Ils réclament des limites à l’intelligence artificielle, avec un accord international.

NEW YORK (EFE) — Des lauréats du prix Nobel, des experts en intelligence artificielle (IA) et des scientifiques ont appelé hier à la création d'une institution internationale pour limiter les risques de l'IA, avant les réunions de haut niveau de l'Assemblée générale des Nations Unies qui se tiennent cette semaine à New York.
L’initiative, lancée hier et signée par plus de deux cents personnes et soixante-dix organisations, exhorte les gouvernements à établir un accord international contraignant sur les « lignes rouges » pour l’IA.
« L'appel mondial à fixer des limites à l'IA vient d'être lancé par la journaliste philippine Maria Ressa, lauréate du prix Nobel de la paix, lors de la réunion de haut niveau des Nations Unies commémorant le 80e anniversaire de l'organisation. Nous exhortons les gouvernements du monde entier à parvenir à un accord international crucial sur les limites que l'IA ne doit jamais franchir », a annoncé Charbel Segerie, directeur exécutif du Centre français pour la sécurité de l'IA, lors d'une conférence de presse virtuelle.
L'expert a expliqué que l'objectif n'est pas de réagir après un incident grave et de punir les violations plus tard, mais plutôt de prévenir les menaces à grande échelle, potentiellement irréversibles, avant qu'elles ne se produisent.

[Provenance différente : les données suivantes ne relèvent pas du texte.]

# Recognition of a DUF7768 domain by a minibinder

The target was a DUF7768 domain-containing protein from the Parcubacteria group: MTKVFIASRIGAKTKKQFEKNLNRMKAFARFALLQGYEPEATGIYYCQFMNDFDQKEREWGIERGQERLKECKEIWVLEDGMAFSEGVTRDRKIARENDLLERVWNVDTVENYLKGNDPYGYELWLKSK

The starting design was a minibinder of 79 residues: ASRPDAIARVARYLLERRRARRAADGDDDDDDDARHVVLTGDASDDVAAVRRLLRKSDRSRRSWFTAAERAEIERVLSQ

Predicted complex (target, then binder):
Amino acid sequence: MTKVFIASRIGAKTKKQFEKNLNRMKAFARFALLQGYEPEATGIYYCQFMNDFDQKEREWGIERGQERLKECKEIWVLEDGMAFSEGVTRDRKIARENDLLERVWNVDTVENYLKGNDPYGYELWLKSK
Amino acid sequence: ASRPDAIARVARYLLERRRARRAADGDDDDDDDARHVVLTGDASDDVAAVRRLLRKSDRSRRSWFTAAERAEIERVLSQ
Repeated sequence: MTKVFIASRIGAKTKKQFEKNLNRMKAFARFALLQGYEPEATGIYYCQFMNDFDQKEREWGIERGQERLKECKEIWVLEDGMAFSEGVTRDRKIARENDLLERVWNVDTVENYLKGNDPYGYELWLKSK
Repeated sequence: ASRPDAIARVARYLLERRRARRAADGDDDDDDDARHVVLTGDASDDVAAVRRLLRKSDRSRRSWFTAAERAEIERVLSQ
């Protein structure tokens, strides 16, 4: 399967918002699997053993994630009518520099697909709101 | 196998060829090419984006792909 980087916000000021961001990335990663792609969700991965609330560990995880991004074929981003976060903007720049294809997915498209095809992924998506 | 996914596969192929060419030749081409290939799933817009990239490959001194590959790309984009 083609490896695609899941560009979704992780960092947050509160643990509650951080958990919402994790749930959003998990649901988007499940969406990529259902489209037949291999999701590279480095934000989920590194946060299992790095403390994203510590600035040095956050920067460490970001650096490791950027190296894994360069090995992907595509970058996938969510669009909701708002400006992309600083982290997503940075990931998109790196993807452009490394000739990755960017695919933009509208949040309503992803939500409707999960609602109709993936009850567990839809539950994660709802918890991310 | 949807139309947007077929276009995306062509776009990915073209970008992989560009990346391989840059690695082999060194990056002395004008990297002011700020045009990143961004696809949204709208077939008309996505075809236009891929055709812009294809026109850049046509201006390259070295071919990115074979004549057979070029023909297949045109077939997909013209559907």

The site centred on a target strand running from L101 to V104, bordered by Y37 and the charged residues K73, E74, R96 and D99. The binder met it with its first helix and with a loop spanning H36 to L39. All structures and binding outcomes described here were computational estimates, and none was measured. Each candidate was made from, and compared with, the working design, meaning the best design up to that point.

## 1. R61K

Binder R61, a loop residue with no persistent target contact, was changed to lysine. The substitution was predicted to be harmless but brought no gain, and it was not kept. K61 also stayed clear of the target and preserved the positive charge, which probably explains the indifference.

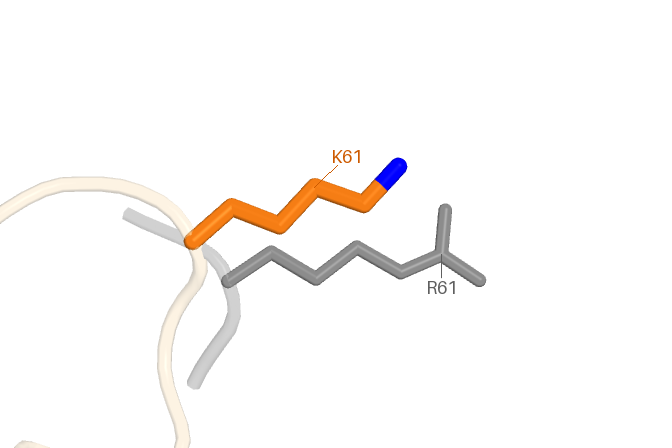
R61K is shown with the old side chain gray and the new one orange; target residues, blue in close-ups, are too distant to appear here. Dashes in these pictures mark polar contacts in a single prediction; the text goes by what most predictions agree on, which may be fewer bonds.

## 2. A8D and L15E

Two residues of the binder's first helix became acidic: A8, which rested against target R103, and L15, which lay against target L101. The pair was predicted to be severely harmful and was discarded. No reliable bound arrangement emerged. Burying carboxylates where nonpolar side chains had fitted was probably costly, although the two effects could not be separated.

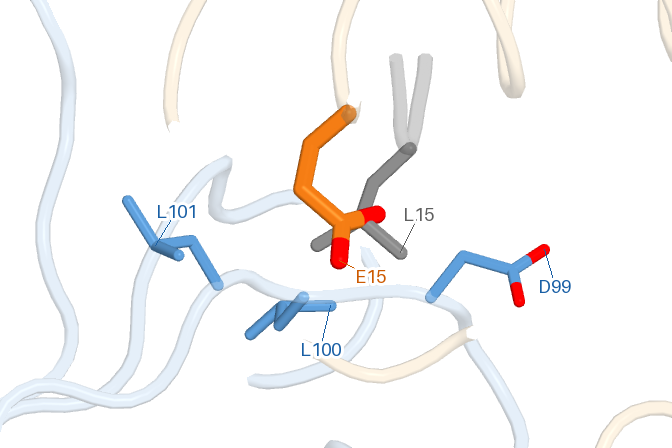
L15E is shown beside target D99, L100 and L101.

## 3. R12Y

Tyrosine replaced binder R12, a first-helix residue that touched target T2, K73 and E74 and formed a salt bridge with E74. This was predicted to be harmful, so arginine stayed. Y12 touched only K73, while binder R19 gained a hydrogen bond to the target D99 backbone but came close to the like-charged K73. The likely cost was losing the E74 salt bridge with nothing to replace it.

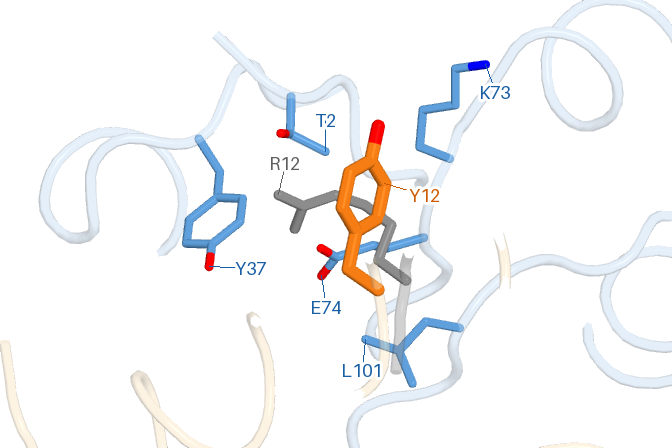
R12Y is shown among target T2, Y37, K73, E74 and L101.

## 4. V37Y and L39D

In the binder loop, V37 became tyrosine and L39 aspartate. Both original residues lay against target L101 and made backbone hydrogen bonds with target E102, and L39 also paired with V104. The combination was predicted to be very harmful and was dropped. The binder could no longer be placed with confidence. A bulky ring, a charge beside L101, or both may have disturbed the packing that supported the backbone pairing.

L’objectif de cette coalition d’experts est d’exiger des développeurs qu’ils démontrent la sécurité de leur IA comme condition d’accès au marché, à l’image de ce qui se fait dans le domaine du développement de médicaments et des centrales nucléaires.

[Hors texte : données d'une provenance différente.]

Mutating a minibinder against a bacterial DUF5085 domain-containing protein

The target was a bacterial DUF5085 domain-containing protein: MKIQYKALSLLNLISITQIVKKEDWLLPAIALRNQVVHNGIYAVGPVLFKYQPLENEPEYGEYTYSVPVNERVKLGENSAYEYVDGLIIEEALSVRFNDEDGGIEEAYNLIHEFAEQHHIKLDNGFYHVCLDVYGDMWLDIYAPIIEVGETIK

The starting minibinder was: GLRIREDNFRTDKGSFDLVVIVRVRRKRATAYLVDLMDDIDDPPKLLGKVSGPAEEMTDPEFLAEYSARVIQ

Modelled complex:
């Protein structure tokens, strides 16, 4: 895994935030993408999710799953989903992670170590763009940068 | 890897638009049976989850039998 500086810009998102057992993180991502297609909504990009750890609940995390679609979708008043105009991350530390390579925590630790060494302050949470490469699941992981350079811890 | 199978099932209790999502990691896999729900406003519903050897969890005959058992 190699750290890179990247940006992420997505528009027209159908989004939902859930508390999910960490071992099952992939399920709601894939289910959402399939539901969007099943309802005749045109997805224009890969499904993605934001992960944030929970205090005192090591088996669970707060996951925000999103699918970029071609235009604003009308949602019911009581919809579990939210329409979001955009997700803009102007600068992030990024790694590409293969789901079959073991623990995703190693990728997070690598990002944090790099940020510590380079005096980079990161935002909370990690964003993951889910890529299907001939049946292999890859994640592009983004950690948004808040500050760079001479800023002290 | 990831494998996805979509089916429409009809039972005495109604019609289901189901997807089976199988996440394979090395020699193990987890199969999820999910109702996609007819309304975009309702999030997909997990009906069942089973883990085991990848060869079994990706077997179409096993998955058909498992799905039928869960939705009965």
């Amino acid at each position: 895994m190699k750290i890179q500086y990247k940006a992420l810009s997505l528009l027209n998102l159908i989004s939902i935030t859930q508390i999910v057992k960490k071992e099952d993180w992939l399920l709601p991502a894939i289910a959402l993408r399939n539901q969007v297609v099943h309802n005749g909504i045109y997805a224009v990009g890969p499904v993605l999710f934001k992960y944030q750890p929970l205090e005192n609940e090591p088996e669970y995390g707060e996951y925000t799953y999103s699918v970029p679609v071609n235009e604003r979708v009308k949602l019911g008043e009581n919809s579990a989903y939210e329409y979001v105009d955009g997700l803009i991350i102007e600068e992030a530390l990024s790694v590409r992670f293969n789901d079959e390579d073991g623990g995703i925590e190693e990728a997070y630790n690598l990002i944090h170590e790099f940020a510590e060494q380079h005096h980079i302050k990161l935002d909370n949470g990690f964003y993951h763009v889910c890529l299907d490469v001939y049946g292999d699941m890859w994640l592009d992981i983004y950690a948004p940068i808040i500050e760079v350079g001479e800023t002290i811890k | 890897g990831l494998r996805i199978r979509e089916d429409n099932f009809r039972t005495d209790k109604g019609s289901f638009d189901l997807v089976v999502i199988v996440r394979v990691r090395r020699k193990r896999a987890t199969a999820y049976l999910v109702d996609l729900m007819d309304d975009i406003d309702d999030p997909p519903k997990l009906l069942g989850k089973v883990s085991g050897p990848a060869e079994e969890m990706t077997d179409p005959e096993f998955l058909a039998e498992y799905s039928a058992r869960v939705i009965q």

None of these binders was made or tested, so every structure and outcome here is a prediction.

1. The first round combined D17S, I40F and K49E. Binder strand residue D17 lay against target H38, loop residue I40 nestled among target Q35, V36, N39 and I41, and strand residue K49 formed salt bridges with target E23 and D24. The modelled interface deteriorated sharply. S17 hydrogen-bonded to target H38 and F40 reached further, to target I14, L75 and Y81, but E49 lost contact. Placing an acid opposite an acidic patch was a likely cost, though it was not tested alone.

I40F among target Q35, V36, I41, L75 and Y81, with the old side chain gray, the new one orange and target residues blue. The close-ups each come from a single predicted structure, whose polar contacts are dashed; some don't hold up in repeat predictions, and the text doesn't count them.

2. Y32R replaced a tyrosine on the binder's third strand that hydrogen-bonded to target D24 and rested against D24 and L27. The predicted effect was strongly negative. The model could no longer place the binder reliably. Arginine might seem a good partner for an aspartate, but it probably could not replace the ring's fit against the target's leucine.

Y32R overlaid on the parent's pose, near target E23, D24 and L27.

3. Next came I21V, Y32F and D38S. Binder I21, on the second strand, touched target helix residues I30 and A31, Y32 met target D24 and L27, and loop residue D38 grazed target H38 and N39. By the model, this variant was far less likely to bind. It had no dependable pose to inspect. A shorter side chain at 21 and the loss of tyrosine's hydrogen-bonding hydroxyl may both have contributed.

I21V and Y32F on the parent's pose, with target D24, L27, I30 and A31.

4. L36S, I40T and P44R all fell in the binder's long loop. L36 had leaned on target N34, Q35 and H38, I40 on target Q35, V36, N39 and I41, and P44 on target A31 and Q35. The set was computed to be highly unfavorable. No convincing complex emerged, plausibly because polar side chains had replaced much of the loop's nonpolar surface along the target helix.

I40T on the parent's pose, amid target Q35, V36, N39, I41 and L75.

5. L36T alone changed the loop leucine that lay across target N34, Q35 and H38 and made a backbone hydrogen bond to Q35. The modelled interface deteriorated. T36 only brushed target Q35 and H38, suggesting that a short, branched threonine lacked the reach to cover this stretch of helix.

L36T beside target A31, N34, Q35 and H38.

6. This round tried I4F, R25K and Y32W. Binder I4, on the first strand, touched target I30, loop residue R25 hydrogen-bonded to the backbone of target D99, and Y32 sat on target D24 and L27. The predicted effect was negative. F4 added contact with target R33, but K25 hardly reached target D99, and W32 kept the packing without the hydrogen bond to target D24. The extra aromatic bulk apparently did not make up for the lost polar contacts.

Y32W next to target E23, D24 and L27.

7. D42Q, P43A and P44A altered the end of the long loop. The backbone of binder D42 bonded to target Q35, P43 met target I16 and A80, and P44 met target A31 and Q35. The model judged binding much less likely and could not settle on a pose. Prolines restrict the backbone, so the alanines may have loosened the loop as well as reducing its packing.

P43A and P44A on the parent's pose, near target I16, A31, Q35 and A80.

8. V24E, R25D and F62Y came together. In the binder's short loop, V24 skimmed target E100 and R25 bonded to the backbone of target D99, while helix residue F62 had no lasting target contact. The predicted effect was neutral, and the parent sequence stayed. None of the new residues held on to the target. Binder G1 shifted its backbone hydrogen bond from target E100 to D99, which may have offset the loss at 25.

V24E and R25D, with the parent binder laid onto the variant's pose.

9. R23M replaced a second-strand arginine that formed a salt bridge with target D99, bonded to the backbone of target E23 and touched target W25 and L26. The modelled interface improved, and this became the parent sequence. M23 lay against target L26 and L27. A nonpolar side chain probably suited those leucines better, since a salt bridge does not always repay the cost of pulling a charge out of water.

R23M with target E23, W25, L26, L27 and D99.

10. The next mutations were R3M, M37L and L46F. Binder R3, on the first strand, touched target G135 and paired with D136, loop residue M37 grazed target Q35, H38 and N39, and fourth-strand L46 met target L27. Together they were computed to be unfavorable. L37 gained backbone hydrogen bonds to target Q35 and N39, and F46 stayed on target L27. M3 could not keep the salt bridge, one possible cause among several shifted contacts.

Les grandes entreprises technologiques comme Meta, Google et OpenAI mettent tous leurs œufs dans le même panier et investissent d'énormes sommes d'argent dans le développement de la « superintelligence » ou intelligence artificielle générale (AGI), un système d'IA hypothétique qui surpasse les capacités du cerveau humain et qui n'existe actuellement que dans la science-fiction, mais qui, selon les experts, pourrait arriver dans la prochaine décennie.
Stuart Russell, professeur à l’Université de Berkeley, a souligné que l’IA est conçue pour très bien imiter les humains.
« Le comportement humain est conçu pour atteindre des objectifs : persuader, impressionner, survivre, séduire, vendre, etc. Inévitablement, les systèmes d’IA acquièrent et poursuivent ces objectifs par eux-mêmes. C’est une conséquence inévitable de leur développement. Ils sont intrinsèquement dangereux », a souligné le directeur du Centre pour l’IA compatible avec l’humain.
Ce qui inquiète le plus Russell, c’est que les développeurs admettent qu’ils n’ont aucun plan pour surveiller les systèmes d’IA et, pour le moment, les gouvernements n’ont pas l’intention de les obliger à le faire.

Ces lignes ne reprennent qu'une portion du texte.